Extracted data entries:

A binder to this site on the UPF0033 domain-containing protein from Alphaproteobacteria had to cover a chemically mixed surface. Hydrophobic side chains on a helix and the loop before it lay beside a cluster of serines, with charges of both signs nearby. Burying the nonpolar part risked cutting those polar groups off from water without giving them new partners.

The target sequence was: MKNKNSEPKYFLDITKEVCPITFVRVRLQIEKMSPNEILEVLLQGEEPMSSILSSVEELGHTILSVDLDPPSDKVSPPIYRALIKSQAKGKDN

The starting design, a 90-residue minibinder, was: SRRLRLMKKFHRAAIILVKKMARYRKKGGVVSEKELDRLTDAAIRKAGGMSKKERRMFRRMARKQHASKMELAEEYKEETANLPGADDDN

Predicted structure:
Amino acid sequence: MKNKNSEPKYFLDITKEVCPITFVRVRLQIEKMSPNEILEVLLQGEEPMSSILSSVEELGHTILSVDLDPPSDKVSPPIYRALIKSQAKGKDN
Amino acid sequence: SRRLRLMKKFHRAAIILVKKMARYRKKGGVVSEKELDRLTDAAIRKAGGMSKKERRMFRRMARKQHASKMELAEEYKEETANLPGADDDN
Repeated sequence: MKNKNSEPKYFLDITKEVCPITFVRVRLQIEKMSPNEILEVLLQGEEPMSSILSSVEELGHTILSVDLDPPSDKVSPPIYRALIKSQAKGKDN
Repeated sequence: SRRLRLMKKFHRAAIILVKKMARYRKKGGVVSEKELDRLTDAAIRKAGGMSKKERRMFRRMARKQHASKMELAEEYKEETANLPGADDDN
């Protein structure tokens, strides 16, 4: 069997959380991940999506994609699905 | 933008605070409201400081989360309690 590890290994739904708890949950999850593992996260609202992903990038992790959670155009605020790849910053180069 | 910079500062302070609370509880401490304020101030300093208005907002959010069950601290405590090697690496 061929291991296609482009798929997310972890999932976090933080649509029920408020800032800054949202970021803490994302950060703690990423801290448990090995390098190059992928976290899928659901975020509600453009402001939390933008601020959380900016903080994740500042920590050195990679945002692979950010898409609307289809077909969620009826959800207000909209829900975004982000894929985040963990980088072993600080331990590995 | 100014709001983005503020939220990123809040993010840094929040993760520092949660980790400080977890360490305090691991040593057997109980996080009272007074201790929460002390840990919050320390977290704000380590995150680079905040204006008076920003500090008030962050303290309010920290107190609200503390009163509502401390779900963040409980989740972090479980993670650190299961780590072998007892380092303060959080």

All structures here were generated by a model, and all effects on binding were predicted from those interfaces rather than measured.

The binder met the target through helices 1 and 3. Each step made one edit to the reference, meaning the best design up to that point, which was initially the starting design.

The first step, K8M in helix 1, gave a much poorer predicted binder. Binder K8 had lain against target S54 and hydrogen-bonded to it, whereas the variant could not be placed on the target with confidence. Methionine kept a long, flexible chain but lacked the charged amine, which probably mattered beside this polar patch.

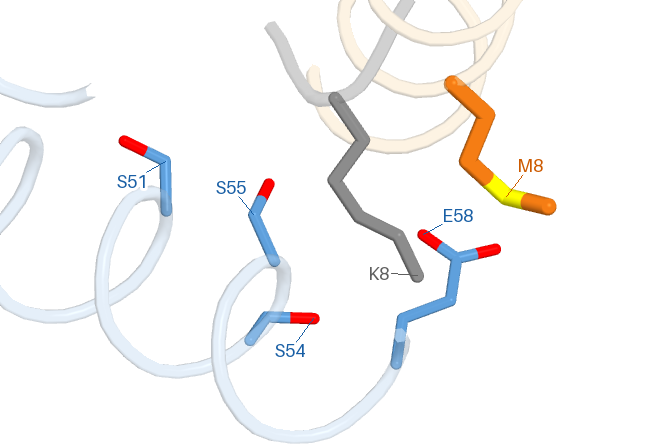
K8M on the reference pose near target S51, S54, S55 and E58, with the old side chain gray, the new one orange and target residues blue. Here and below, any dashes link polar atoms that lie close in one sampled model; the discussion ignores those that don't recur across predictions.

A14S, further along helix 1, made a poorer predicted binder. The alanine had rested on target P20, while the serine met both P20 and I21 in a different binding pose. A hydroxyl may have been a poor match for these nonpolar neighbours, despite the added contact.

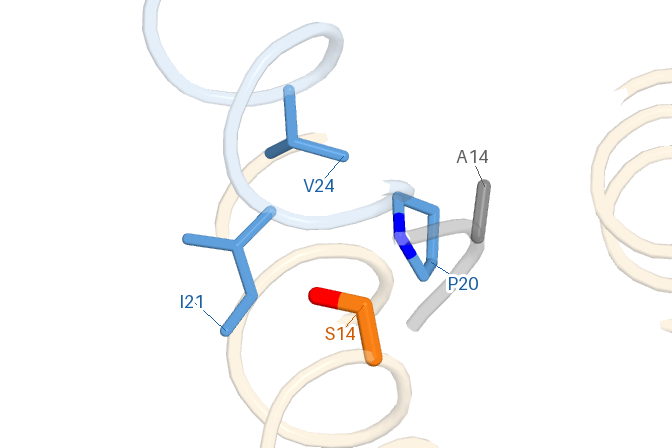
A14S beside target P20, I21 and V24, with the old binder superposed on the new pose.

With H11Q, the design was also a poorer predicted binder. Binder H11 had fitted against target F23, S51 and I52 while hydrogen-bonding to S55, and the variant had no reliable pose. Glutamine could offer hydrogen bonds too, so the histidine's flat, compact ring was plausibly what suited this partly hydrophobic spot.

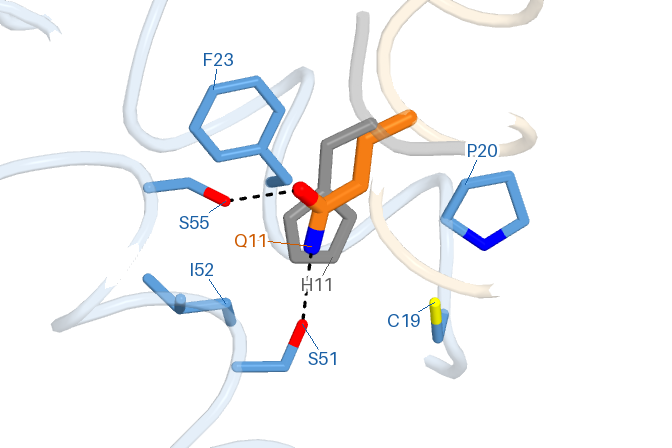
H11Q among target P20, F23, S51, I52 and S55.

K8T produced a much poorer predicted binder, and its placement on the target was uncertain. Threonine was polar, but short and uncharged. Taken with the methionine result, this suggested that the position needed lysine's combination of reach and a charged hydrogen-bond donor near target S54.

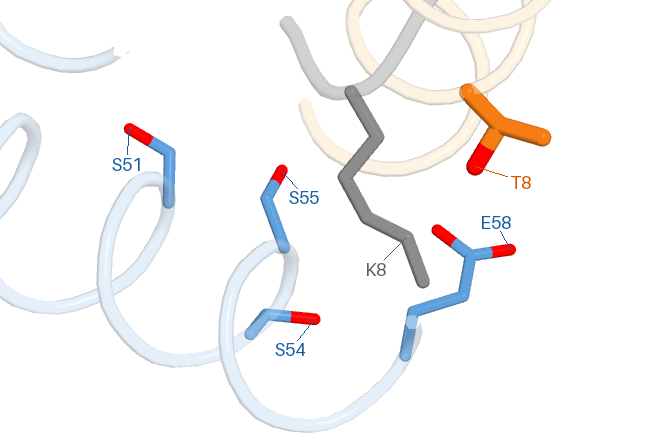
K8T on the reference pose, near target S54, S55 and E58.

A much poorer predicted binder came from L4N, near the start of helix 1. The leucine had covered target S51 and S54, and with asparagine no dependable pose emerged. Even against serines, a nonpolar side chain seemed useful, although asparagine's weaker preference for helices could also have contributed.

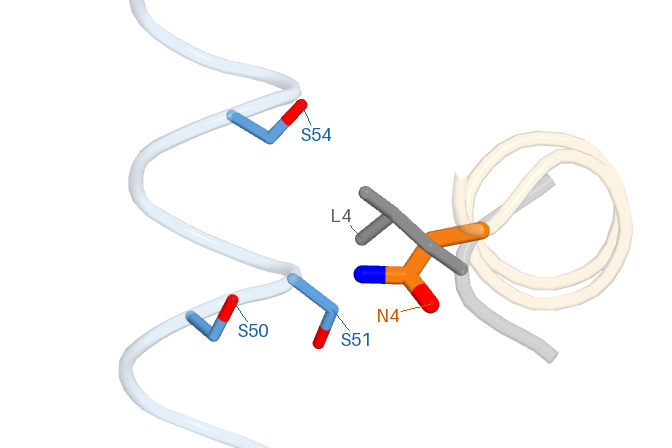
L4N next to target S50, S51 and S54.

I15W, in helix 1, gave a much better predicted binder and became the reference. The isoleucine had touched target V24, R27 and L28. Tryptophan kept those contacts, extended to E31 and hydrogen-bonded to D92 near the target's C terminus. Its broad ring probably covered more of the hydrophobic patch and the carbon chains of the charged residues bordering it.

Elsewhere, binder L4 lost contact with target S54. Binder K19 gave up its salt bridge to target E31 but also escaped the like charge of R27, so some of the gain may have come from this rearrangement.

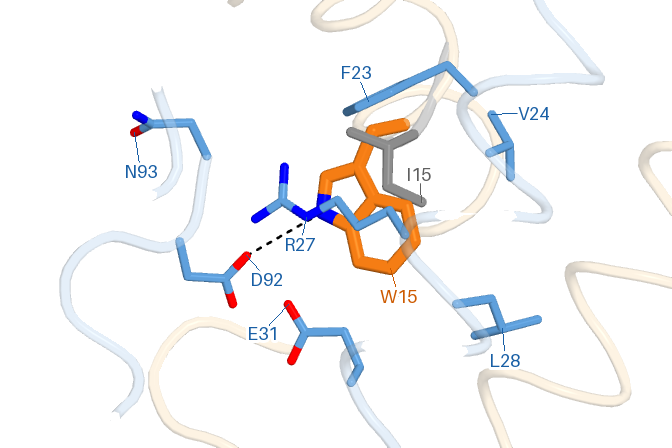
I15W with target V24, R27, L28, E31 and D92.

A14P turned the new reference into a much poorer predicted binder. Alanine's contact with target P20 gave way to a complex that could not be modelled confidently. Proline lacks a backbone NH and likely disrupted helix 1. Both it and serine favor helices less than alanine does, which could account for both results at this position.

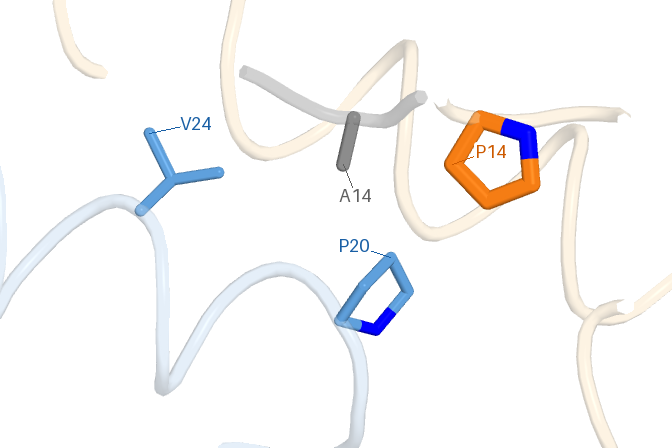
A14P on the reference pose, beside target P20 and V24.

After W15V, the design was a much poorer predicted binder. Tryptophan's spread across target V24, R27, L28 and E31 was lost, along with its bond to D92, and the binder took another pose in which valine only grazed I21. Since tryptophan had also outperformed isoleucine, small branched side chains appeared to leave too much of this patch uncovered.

_Your assignment:_ Your answer must be one number: how many lines of the data contain "step".

_Task solution:_ 2